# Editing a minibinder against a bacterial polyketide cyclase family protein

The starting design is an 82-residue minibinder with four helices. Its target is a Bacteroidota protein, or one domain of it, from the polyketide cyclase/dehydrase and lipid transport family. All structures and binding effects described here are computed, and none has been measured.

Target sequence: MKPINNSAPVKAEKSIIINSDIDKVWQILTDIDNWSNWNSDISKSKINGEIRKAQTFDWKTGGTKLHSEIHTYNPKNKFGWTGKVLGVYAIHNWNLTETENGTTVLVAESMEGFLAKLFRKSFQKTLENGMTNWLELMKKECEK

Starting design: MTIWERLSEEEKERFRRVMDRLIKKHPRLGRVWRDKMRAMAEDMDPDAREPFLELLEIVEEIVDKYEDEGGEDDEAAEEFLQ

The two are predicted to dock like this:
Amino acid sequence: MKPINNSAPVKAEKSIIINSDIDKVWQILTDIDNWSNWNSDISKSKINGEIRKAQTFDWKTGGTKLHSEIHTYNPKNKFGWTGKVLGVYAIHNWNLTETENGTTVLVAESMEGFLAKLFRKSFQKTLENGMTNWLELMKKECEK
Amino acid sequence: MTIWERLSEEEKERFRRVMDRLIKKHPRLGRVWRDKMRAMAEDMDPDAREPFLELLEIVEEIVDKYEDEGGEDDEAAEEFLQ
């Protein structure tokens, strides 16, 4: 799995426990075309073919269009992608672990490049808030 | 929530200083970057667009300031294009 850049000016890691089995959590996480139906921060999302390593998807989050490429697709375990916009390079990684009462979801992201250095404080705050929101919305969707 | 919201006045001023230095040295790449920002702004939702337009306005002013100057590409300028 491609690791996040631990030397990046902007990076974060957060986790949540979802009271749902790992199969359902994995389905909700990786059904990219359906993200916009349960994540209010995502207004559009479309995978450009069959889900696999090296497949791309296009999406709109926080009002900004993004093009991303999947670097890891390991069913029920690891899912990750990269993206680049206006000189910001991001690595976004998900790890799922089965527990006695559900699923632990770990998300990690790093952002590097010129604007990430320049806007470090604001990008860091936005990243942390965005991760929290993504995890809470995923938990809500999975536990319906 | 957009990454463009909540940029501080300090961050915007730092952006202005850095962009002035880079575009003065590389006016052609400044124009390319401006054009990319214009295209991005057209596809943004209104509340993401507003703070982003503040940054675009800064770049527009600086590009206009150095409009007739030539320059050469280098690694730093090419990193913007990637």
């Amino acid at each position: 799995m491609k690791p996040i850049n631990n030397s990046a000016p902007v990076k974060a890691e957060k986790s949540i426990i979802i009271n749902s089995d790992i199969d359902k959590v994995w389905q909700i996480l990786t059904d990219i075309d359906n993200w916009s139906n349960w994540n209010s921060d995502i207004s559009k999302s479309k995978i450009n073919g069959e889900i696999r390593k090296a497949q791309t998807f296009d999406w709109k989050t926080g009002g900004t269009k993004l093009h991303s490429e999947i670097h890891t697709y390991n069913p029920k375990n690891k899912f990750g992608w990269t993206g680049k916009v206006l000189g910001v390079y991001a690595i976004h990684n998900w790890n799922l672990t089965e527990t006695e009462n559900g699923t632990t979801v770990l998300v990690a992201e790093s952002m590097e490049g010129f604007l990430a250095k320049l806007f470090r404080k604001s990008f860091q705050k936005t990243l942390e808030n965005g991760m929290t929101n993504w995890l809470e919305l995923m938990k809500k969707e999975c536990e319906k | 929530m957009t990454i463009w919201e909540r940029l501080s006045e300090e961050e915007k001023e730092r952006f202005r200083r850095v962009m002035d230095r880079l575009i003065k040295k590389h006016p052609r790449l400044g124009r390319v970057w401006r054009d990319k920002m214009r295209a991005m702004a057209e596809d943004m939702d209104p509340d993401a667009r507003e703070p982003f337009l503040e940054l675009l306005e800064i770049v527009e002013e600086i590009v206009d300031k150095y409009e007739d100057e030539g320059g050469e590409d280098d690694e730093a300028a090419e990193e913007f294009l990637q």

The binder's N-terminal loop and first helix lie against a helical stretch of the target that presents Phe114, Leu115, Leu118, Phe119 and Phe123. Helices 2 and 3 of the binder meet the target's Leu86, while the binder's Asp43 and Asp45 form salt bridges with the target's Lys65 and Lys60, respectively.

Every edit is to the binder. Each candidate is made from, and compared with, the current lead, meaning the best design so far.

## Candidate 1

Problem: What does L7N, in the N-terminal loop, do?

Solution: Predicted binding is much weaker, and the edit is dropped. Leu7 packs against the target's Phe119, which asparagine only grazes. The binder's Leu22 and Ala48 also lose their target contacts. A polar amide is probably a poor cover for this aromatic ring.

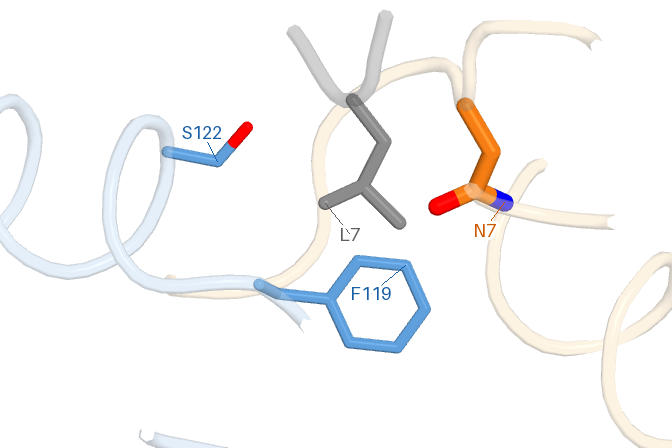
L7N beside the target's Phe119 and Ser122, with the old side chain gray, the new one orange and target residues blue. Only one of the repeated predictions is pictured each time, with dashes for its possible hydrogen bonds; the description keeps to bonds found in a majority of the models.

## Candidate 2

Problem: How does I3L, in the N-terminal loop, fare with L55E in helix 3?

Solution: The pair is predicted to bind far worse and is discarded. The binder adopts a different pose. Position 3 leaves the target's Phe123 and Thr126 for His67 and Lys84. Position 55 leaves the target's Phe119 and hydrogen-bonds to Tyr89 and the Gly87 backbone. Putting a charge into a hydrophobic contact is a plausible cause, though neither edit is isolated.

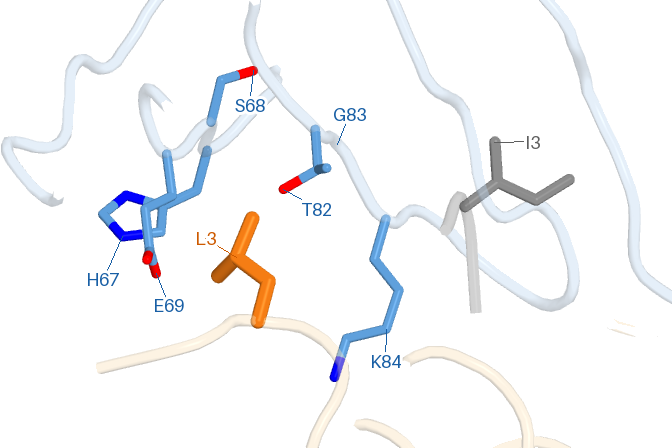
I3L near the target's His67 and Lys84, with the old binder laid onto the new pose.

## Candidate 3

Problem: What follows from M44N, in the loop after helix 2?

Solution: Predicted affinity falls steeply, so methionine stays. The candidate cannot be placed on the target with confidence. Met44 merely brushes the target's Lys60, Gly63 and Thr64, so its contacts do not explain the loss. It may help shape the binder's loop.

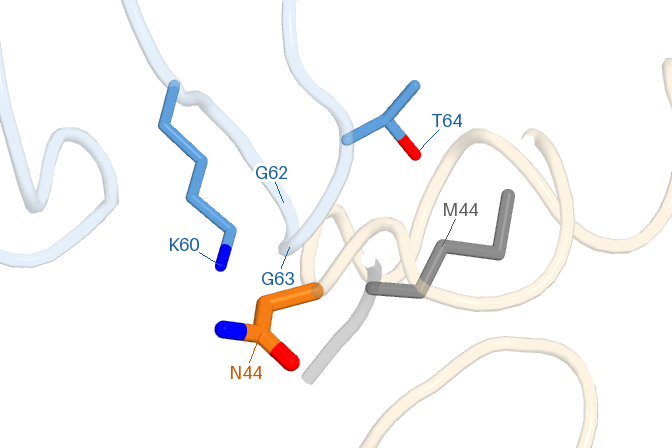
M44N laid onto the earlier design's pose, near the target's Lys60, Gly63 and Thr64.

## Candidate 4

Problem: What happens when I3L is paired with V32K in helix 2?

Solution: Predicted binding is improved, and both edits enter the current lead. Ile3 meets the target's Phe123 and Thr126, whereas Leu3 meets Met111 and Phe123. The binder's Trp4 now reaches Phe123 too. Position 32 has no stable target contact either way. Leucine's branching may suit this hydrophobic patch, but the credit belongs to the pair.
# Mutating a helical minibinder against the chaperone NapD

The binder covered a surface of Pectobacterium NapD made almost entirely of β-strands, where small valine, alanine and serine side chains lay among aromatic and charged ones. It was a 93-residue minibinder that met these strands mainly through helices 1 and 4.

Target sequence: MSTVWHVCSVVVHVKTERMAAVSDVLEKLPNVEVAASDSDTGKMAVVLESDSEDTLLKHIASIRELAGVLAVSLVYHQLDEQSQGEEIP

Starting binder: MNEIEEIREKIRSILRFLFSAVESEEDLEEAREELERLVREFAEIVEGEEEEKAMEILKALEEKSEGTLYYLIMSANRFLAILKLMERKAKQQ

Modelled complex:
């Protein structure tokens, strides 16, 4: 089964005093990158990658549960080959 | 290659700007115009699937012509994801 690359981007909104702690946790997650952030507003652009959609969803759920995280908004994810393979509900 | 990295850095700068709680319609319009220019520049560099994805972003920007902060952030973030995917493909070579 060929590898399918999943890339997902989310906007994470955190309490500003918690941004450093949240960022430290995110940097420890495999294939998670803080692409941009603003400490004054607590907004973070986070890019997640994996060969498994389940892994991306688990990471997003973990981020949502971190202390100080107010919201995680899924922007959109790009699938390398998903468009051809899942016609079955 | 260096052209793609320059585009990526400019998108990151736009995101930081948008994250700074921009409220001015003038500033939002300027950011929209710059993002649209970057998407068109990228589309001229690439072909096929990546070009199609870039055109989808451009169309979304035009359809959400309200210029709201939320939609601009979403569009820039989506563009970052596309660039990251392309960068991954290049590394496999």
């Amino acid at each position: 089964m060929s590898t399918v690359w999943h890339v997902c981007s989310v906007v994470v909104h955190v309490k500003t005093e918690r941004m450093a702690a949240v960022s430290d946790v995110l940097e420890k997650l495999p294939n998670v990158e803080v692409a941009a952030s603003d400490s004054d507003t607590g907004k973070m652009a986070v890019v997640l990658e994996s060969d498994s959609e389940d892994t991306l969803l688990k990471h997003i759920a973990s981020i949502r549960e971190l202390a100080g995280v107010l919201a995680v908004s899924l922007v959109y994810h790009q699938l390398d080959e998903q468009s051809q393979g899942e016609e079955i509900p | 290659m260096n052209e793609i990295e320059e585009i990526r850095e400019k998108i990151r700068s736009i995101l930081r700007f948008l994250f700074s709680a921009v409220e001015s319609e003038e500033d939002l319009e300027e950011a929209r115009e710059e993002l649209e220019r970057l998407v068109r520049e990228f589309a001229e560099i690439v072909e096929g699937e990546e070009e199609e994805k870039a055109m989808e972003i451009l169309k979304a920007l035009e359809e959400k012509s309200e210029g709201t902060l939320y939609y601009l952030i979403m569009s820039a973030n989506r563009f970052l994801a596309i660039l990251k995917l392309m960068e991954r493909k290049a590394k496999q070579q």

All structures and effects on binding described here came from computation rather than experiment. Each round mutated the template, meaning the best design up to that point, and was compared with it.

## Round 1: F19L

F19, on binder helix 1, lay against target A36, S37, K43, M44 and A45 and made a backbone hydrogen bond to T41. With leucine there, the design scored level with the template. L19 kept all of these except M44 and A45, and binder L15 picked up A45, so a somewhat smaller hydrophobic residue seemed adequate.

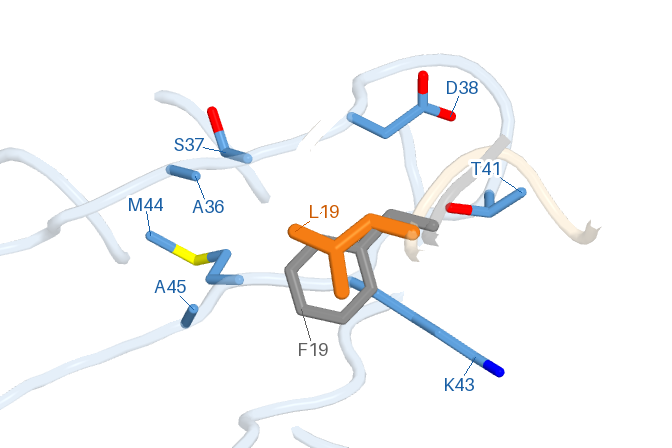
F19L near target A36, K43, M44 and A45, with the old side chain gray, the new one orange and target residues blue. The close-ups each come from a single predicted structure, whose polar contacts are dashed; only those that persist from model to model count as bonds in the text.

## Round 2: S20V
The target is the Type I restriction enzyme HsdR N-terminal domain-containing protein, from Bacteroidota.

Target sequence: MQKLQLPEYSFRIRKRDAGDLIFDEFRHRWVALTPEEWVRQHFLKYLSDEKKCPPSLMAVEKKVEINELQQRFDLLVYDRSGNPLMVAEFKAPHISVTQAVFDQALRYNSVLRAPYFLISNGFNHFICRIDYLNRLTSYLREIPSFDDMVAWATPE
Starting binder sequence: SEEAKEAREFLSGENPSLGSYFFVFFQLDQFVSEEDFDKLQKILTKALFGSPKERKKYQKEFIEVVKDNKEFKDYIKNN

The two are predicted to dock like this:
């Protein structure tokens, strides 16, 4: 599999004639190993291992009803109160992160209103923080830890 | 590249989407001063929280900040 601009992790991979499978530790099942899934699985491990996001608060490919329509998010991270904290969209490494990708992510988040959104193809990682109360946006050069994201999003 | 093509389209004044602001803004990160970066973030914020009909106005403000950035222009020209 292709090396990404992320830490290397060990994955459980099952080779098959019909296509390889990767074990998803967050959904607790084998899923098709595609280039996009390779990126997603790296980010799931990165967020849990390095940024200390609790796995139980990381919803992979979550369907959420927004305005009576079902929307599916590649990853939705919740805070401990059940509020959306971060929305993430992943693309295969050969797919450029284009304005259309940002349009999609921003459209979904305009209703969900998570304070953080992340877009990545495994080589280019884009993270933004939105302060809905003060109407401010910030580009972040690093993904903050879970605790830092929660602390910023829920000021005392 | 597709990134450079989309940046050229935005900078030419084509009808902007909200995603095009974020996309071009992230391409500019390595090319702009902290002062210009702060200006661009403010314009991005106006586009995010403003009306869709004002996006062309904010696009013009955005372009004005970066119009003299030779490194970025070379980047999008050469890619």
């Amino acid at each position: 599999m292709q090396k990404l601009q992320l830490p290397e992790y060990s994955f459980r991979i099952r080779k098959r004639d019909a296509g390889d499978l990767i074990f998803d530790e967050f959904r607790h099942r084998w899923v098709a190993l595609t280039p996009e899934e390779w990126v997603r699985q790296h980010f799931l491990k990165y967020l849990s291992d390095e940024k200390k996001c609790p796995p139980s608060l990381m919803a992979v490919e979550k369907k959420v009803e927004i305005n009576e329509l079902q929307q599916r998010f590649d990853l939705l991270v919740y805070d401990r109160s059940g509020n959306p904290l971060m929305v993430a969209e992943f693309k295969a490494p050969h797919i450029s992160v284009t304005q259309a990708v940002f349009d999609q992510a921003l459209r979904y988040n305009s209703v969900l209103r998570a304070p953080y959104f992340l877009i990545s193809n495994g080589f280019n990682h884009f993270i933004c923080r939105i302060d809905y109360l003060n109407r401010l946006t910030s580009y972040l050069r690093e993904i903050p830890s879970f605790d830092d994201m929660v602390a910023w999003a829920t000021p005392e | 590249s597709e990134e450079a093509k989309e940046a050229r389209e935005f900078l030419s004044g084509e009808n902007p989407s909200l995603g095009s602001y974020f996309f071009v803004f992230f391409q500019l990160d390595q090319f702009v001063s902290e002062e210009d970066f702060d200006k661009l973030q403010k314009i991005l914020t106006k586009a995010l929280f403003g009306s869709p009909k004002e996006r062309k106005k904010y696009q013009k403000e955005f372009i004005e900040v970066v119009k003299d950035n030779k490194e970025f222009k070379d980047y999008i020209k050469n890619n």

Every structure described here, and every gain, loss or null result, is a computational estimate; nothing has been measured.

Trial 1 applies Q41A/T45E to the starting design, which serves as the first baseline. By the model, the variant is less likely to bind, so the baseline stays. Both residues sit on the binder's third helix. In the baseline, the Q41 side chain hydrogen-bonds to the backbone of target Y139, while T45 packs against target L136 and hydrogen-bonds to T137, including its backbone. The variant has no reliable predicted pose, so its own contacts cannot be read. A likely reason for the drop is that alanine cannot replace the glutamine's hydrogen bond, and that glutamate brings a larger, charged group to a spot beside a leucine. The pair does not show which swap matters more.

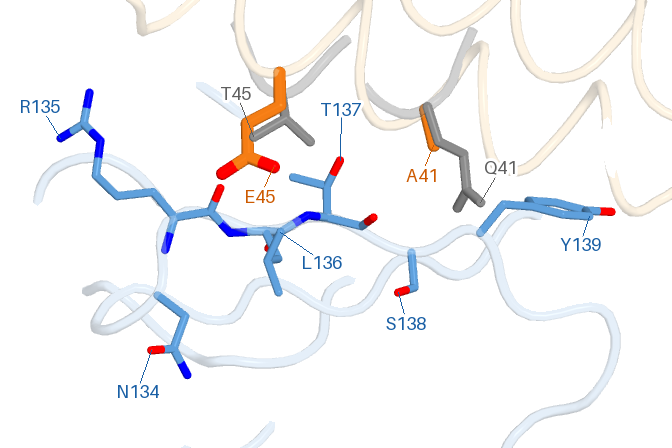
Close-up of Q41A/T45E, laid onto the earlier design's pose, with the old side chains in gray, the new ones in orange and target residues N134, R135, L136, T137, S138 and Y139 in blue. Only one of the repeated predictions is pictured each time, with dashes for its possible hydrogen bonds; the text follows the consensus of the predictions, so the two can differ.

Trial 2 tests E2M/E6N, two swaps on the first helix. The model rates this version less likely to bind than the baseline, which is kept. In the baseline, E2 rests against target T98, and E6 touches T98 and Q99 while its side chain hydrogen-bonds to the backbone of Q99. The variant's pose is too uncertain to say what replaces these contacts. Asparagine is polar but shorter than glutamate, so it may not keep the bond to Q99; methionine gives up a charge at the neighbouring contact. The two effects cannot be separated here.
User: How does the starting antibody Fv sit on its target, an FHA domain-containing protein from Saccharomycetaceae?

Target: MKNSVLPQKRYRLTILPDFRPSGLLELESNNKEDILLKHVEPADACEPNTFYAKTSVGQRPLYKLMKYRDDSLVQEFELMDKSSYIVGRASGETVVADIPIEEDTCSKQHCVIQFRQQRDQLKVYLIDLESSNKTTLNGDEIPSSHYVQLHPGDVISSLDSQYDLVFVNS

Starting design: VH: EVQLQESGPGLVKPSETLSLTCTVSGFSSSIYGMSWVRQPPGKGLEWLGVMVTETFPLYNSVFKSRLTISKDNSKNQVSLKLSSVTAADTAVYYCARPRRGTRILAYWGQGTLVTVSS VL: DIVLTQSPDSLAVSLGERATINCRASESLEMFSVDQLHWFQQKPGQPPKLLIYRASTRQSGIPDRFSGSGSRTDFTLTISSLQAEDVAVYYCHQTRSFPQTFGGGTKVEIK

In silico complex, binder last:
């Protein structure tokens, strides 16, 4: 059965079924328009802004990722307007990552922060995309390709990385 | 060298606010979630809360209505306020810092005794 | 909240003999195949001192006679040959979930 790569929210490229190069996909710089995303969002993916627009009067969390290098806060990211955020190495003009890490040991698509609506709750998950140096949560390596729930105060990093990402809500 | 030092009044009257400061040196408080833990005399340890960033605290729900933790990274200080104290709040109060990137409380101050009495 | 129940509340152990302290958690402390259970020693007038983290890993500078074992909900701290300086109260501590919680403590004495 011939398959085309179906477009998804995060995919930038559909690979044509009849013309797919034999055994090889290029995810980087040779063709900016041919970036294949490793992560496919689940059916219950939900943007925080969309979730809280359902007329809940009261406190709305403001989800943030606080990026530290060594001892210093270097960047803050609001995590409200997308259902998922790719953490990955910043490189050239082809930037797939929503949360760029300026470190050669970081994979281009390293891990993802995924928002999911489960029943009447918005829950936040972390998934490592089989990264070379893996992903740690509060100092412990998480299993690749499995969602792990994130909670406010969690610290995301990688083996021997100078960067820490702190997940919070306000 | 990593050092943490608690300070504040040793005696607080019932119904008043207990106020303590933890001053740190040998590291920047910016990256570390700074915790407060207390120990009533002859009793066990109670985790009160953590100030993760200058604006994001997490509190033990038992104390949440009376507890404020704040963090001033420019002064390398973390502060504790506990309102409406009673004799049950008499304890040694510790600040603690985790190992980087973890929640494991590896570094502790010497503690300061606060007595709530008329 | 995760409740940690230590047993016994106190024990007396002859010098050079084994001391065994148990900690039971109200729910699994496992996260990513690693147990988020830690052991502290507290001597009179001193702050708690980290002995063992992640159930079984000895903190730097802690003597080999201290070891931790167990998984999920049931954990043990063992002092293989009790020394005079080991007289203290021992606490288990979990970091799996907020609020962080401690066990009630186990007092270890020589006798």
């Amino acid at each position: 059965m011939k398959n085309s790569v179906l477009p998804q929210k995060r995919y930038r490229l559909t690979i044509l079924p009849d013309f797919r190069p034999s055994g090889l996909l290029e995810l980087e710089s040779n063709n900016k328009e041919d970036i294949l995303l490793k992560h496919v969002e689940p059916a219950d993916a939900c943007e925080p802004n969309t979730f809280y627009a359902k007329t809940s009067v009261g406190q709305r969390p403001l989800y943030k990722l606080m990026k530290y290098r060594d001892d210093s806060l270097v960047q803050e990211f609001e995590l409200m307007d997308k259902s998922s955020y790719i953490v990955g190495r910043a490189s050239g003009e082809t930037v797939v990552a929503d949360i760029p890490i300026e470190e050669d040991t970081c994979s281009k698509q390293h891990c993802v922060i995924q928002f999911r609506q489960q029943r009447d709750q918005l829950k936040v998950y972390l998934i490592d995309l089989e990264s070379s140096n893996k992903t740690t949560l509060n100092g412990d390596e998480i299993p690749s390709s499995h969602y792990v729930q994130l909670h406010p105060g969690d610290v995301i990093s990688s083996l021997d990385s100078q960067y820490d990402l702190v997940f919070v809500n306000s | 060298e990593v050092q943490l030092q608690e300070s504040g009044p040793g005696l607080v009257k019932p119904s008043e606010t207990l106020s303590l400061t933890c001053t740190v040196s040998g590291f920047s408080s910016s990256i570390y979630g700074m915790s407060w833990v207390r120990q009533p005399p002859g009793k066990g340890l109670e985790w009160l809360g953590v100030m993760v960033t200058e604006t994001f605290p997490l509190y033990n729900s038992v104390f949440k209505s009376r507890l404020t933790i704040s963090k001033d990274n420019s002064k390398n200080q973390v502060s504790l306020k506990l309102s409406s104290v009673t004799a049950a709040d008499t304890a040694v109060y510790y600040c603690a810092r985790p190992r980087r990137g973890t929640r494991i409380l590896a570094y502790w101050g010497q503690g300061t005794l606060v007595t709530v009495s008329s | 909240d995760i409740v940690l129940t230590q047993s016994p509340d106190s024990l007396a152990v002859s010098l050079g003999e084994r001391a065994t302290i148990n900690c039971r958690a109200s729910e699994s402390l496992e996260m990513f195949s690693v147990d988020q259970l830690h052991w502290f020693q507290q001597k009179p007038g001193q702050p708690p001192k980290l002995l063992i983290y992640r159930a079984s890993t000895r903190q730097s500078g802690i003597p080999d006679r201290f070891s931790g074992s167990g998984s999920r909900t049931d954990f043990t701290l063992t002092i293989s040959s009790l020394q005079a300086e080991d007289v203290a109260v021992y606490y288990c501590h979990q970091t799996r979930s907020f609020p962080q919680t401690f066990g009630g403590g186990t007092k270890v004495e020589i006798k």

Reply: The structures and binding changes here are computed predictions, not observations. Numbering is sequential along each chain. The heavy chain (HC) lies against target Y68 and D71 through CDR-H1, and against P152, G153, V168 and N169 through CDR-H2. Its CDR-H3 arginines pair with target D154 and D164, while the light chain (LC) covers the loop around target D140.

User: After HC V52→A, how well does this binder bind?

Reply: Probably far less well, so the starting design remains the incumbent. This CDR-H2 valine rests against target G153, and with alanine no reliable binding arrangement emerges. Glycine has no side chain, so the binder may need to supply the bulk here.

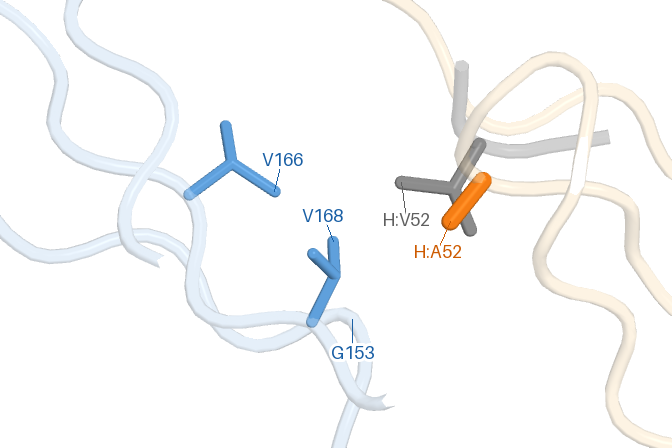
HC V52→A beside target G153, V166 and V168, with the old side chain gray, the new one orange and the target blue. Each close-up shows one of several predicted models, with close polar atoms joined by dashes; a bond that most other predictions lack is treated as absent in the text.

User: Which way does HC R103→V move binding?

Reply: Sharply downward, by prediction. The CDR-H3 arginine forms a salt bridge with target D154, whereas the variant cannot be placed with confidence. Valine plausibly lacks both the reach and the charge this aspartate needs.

──────

**EXERCISE DETAILS:**
For the data above, set down exactly the lines from the line with "Every edit is" to the line with "Problem: What follows", both included, leaving pictures out.

**WRITTEN ANSWER:**
Every edit is to the binder. Each candidate is made from, and compared with, the current lead, meaning the best design so far.

## Candidate 1

Problem: What does L7N, in the N-terminal loop, do?

Solution: Predicted binding is much weaker, and the edit is dropped. Leu7 packs against the target's Phe119, which asparagine only grazes. The binder's Leu22 and Ala48 also lose their target contacts. A polar amide is probably a poor cover for this aromatic ring.

L7N beside the target's Phe119 and Ser122, with the old side chain gray, the new one orange and target residues blue. Only one of the repeated predictions is pictured each time, with dashes for its possible hydrogen bonds; the description keeps to bonds found in a majority of the models.

## Candidate 2

Problem: How does I3L, in the N-terminal loop, fare with L55E in helix 3?

Solution: The pair is predicted to bind far worse and is discarded. The binder adopts a different pose. Position 3 leaves the target's Phe123 and Thr126 for His67 and Lys84. Position 55 leaves the target's Phe119 and hydrogen-bonds to Tyr89 and the Gly87 backbone. Putting a charge into a hydrophobic contact is a plausible cause, though neither edit is isolated.

I3L near the target's His67 and Lys84, with the old binder laid onto the new pose.

## Candidate 3

Problem: What follows from M44N, in the loop after helix 2?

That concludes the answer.